Obama's Regulatory Enforcement Shows That Government Can Play a Positive Role

In its first two years, the Obama administration stepped up the enforcement of rules meant to protect the environment, workers, and consumers, according to a new OMB Watch report. This activity is a welcome development after years of regulatory negligence that likely played a part in the worst environmental disaster in U.S. history and the most fatal coal mine disaster in 40 years.

According to the report, "The Obama Approach to Public Protection: Enforcement," the administration has backed away from the limited-government philosophy that has characterized views on regulation for several decades dating back to when President Ronald Reagan declared that government was a problem, not a solution. Instead, President Obama and administration officials have decided that government can serve the public best by taking proactive strides in the regulatory arena.

Take, for example, the Occupational Safety and Health Administration (OSHA), perhaps the most successful enforcement story thus far in the Obama administration. OSHA is sending more inspectors to the country's most dangerous workplaces and citing employers for safety and health violations with greater frequency.

Critics will look at this news as evidence of error or overreach by the Obama administration. After all, regulation has become a dirty word among Big Business lobbyists, like those from the U.S. Chamber of Commerce, and their allies in Congress. They tell us that regulation hurts small businesses and makes hiring more difficult.

But it's not the butcher, the baker, or the candlestick maker that government is after - it's the chronic scofflaws that put the public at great risk. As the OMB Watch report discusses, Department of Labor officials said this year that they recognize most businesses are law-abiding but the ones who aren't need to be held accountable.

That recognition is translating into policy. In April, OSHA (part of the Department of Labor) launched its Severe Violator Enforcement Program targeted at repeat and egregious violators of workplace safety and health standards.


OSHA's focus on high-risk workplaces means that the number of workplace violations is on the rise according to data compiled by OMB Watch (see graph), but it also means that workers are safer. Unlike the Bush administration, which emphasized voluntary compliance and often turned a blind eye to dangerous conditions, the Obama administration has put employers on notice: break the law by jeopardizing your employees and face the consequences.

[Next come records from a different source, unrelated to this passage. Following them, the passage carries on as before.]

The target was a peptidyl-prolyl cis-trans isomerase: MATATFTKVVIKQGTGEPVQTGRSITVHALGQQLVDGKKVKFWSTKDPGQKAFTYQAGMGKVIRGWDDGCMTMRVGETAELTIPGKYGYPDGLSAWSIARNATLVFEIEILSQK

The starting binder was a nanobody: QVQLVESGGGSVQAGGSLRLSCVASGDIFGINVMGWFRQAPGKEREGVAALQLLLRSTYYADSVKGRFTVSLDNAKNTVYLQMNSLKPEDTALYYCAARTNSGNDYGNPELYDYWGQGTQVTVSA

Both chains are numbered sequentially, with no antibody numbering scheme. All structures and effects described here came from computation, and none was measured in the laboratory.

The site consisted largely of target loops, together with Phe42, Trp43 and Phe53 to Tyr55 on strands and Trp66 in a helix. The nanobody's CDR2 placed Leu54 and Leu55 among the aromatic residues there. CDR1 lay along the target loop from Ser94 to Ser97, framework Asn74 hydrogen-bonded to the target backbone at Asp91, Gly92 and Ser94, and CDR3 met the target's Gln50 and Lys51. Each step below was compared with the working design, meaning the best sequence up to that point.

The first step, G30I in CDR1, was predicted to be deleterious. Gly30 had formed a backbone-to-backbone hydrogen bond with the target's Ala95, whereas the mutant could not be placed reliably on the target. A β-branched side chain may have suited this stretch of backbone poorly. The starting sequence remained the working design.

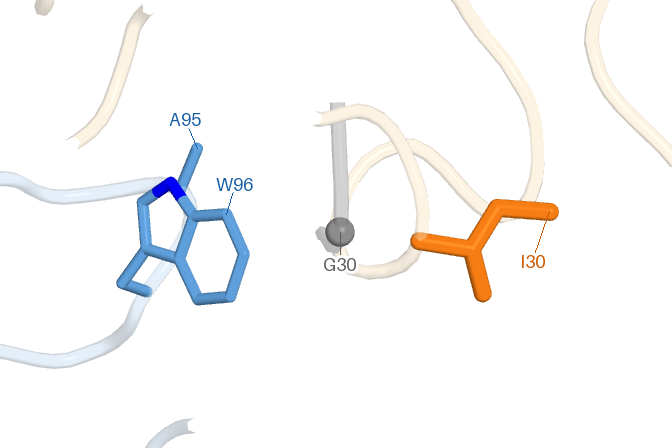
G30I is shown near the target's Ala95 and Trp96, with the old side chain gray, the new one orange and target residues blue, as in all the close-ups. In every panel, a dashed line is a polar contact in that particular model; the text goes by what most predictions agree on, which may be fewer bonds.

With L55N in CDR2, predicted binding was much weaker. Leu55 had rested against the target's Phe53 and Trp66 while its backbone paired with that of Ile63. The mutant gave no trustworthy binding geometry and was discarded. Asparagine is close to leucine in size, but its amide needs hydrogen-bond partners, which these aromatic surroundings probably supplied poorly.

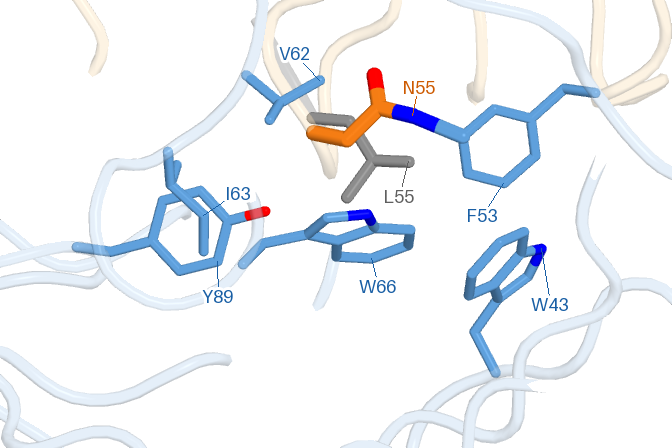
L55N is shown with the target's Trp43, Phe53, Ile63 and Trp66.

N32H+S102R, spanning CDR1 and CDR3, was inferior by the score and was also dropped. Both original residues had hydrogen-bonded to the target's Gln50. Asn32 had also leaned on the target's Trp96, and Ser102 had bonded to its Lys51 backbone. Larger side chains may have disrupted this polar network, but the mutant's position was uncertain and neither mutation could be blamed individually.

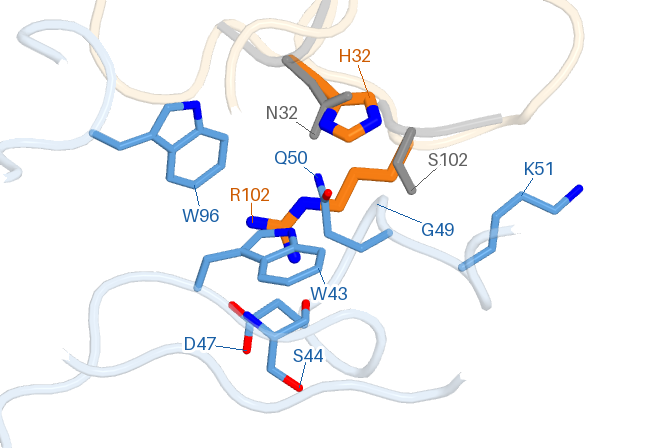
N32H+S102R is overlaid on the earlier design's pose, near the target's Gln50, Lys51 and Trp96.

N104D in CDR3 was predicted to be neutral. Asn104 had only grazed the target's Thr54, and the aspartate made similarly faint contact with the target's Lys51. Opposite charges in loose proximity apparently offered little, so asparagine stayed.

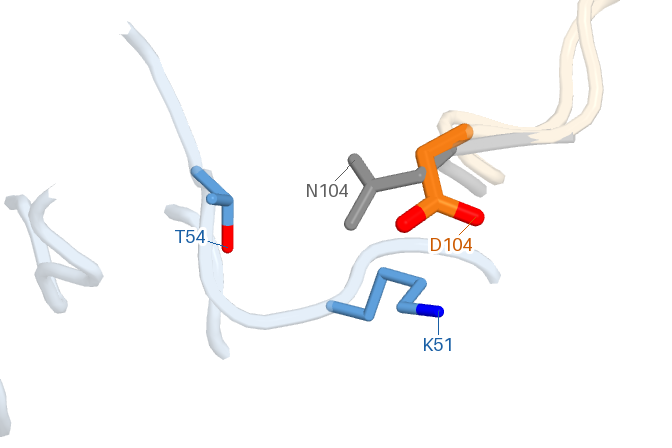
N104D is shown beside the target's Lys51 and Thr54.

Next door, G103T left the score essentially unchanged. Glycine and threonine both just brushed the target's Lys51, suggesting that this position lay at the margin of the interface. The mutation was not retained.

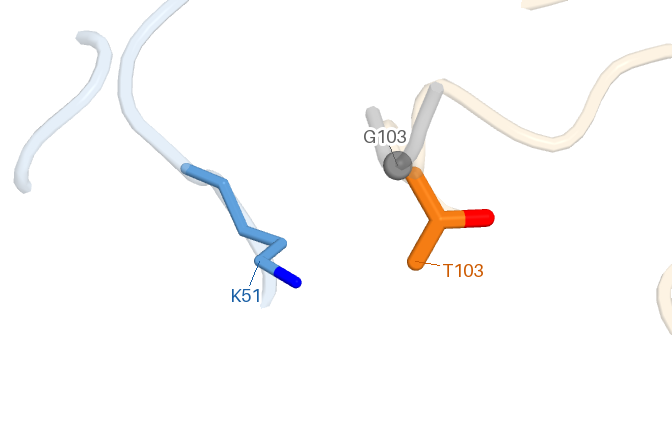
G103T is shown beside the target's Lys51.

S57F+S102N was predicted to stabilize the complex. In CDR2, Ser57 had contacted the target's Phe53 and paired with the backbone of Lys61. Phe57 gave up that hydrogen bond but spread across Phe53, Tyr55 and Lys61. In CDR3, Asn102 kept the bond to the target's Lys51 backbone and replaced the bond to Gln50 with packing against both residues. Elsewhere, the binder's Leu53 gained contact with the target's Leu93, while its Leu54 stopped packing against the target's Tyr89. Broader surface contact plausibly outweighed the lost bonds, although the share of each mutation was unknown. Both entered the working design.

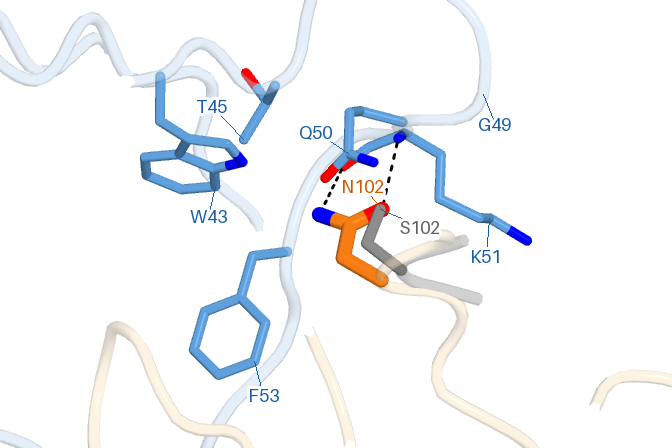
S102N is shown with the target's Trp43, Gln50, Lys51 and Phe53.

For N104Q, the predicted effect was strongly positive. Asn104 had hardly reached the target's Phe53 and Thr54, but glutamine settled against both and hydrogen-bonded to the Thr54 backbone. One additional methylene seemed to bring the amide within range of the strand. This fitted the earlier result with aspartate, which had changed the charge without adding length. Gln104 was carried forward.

As the OMB Watch report shows, other agencies are charting a similar course. The Food and Drug Administration is increasing its use of warning letters with the goal of, among other things, preventing companies from making false or misleading claims about their products. The U.S. Environmental Protection Agency is looking for new and creative ways to prevent farm runoff and other pollution from contaminating drinking water.

Americans should view increased enforcement as a good thing. The foot soldiers of the federal government are on the front lines, attempting to prevent the next regulatory crisis.

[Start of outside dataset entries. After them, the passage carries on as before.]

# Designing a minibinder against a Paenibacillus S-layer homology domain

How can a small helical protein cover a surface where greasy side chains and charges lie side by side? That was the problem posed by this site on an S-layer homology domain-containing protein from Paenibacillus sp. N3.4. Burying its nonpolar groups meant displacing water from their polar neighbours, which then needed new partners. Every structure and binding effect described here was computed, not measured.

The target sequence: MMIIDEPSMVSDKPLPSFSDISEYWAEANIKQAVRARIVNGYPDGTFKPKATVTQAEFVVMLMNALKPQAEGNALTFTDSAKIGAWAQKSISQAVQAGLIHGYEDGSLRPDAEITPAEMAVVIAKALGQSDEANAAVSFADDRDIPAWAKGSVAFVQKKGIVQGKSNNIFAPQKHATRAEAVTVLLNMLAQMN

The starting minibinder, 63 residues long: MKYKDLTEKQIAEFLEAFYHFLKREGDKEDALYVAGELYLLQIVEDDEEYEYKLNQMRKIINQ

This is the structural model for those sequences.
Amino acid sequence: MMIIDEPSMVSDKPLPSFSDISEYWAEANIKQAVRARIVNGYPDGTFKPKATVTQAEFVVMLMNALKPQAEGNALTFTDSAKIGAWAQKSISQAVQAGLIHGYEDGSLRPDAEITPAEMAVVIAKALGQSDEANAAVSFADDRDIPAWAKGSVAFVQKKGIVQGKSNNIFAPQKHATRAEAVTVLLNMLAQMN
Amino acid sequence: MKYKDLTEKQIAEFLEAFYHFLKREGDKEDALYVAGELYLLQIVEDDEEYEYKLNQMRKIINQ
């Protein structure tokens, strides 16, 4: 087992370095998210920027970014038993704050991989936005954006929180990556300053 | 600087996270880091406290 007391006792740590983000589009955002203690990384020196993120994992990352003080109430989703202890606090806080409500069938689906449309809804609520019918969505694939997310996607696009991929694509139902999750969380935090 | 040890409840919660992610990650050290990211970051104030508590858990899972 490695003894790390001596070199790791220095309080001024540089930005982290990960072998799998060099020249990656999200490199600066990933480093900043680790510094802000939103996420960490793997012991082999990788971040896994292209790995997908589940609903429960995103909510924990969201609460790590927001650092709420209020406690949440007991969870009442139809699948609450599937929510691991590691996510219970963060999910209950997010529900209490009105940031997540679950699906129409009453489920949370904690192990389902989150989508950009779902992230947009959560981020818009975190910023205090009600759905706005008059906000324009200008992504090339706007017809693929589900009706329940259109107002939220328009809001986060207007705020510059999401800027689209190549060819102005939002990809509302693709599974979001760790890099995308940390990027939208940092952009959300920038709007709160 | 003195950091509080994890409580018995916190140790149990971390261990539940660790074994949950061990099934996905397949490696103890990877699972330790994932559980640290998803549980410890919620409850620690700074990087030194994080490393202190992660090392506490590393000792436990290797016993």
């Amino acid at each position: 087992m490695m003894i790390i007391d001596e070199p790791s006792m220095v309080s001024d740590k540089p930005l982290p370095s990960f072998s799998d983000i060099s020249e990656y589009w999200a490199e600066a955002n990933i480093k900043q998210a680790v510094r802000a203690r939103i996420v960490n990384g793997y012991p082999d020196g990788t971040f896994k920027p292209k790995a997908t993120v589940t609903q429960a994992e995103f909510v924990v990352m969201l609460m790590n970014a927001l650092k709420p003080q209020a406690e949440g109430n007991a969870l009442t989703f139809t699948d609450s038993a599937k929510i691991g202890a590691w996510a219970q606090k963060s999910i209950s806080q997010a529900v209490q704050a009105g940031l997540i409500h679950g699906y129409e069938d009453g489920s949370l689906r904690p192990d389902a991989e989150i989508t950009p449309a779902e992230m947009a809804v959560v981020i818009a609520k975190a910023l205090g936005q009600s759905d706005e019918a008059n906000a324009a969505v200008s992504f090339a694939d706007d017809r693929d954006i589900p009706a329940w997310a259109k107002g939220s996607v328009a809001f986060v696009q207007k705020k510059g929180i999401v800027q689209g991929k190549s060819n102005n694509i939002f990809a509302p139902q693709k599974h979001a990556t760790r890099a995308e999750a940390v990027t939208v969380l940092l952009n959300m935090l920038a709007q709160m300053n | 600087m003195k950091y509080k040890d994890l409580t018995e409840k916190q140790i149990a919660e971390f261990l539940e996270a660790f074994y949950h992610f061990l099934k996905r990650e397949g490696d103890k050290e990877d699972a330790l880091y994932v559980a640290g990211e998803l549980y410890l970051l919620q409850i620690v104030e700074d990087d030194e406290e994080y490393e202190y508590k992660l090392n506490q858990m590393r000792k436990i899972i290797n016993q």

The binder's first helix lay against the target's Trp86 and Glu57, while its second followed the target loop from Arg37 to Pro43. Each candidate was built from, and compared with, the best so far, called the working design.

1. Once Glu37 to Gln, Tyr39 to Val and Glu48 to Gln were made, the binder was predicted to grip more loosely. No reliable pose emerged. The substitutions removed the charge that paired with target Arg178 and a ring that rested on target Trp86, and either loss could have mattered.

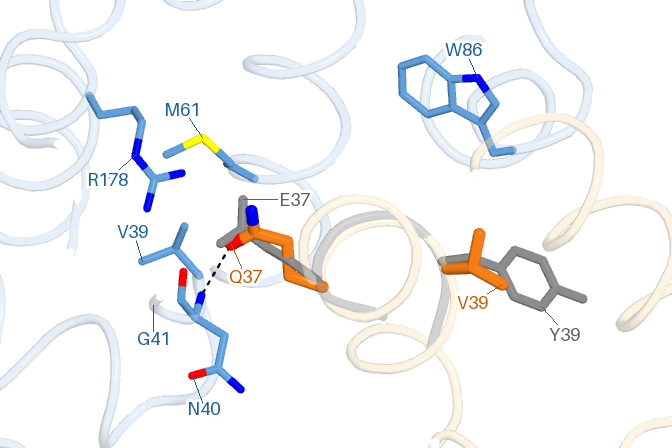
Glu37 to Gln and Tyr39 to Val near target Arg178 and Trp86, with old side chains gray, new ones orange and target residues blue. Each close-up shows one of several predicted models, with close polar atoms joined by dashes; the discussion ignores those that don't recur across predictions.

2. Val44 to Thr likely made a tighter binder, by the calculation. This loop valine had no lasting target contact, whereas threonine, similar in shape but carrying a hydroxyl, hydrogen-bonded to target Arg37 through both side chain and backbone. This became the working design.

Many inside and outside of the administration have become acutely aware in 2010 of the need for effective enforcement. In April, Massey Energy's Upper Big Branch mine in West Virginia exploded, killing 29 miners. Just weeks later, BP's Deepwater Horizon killed 11 men on board and spilled at least 185 million gallons of oil into the Gulf of Mexico. Runaway Toyotas, contaminated eggs, and faulty drywall made headlines, too.

Everyone benefits when regulations work properly. Consumers, workers, and the environment are protected from risks from which they cannot protect themselves, and, as the OMB Watch report says, those on the receiving end of regulation can benefit too: "Even application of regulation through enforcement ensures a level playing field for law-abiding citizens, organizations, and businesses."

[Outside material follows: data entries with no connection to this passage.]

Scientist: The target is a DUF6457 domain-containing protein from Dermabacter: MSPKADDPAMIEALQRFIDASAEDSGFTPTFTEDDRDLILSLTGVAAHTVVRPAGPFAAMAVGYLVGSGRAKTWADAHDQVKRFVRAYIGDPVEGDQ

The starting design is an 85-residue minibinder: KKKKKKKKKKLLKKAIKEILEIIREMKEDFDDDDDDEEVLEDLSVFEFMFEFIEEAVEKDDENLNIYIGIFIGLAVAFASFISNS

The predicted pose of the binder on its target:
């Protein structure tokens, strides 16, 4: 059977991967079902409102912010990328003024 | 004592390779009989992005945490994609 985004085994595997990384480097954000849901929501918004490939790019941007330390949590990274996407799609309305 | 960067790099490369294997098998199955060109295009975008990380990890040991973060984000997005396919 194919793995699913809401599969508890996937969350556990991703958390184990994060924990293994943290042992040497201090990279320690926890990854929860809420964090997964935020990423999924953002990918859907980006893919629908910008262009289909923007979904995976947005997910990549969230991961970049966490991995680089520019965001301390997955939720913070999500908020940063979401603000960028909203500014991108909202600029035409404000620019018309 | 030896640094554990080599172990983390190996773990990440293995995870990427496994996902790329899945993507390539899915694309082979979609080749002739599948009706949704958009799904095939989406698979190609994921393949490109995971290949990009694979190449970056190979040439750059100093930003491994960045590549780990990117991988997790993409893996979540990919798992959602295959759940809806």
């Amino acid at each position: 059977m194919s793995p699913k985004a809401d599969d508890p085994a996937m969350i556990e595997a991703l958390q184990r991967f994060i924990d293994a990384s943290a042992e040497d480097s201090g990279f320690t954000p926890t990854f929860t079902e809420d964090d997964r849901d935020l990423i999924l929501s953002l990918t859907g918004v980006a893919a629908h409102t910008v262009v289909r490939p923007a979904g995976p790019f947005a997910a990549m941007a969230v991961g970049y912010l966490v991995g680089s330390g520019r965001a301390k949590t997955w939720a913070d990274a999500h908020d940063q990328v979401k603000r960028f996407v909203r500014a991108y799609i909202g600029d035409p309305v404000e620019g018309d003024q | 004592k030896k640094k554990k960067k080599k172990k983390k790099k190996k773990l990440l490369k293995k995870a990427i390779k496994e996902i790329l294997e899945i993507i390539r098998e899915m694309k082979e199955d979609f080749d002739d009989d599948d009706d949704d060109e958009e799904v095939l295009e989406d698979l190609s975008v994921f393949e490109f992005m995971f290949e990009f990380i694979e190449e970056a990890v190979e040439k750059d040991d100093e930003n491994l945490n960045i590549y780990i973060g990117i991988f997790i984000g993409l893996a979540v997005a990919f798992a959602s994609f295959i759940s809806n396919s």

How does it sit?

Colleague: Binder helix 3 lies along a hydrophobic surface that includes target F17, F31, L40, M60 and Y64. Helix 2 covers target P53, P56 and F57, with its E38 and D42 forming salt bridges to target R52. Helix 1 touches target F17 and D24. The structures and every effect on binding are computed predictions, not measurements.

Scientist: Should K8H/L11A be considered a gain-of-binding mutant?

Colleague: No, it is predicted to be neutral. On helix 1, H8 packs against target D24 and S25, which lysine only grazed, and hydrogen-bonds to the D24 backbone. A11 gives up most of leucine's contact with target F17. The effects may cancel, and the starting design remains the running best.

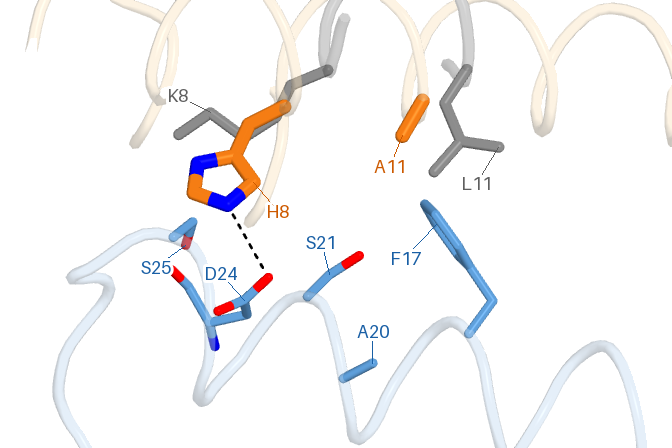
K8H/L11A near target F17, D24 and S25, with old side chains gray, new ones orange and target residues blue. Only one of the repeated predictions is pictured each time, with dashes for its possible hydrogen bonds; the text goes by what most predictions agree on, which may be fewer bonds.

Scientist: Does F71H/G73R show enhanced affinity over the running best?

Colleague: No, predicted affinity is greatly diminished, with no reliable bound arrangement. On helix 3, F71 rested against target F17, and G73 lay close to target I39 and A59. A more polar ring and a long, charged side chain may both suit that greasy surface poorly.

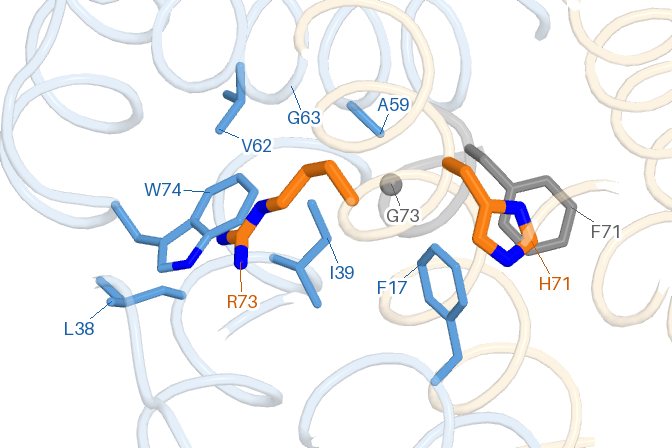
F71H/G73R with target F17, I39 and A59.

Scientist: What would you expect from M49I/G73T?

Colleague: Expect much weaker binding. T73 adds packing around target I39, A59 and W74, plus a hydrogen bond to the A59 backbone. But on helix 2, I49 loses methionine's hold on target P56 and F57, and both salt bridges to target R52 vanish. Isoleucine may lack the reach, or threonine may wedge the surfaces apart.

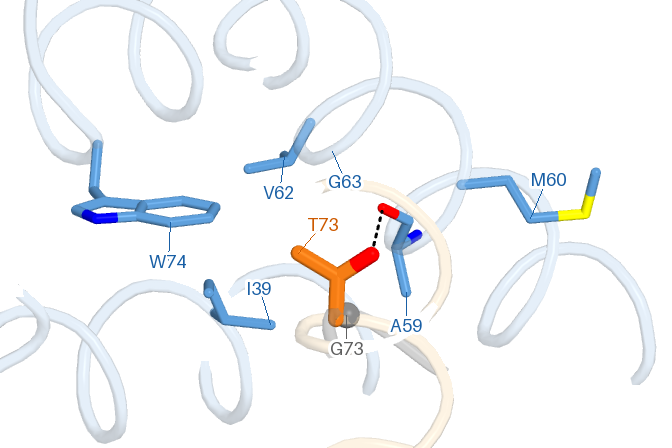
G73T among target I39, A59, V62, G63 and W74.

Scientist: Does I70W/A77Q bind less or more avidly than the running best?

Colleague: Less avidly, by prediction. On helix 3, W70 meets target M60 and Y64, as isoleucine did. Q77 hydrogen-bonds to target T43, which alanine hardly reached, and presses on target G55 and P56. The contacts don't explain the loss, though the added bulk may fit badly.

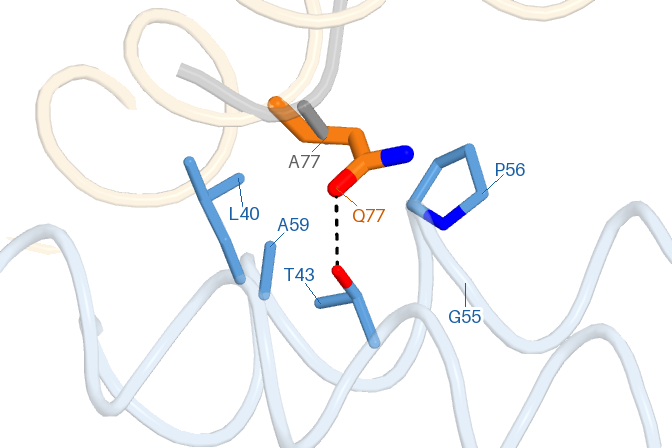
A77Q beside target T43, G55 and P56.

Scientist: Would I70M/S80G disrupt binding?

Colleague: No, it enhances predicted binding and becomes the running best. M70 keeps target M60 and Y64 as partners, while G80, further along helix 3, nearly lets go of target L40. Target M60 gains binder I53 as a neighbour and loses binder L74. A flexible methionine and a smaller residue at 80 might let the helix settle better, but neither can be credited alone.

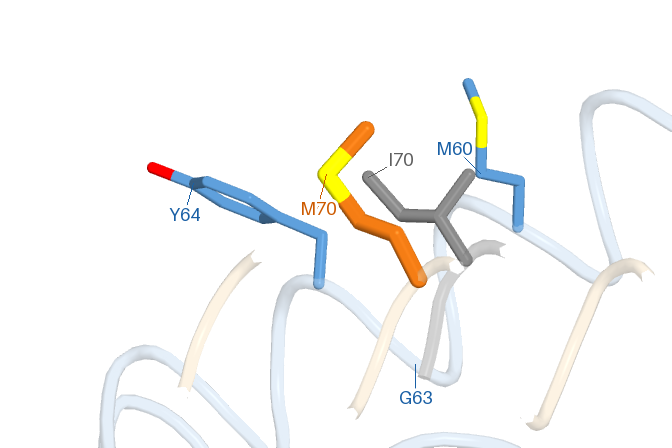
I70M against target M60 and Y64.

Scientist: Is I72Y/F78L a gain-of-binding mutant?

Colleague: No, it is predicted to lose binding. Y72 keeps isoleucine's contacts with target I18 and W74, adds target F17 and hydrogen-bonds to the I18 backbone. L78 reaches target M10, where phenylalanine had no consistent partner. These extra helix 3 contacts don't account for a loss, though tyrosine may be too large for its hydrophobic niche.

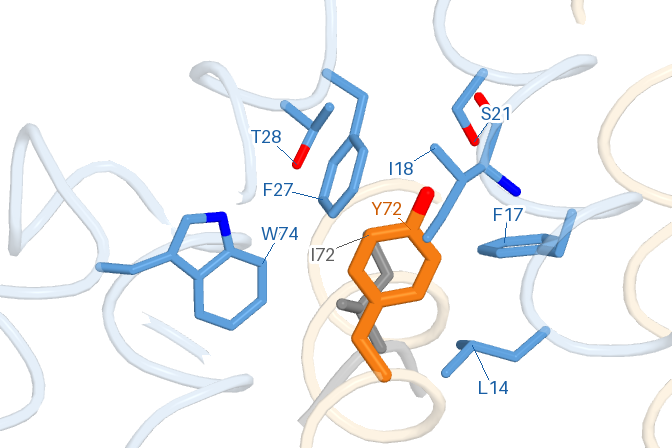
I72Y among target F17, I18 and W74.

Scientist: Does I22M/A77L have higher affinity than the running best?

It's sometimes difficult or impossible to see the impact of successful enforcement. The crisis averted doesn't make headlines; the success in protecting the public from eating tainted food, for example, goes unnoticed. But such examples indicate that enforcement is working and underscore why some regulations need to be made stronger.

Unfortunately, the attacks from powerful special interests will continue no matter what, and they have the money to make government regulation sound evil. Ultimately, some corporations simply want to roll back regulation and enforcement in order to protect their profits, not the public interest.

The Obama administration must soldier on. The president and his staff need to weather the criticism from the Chamber and others, establish new rules to address ignored hazards, and maintain an on-the-ground presence that places the public's interest first. The alternative is much worse: the next tragedy that could have been prevented.

The OMB Watch report is the second in a three-part series. The first report, covering agency rulemaking, was profiled in The Huffington Post in October. The final report, delving more deeply into the regulatory process, will be published in the coming weeks.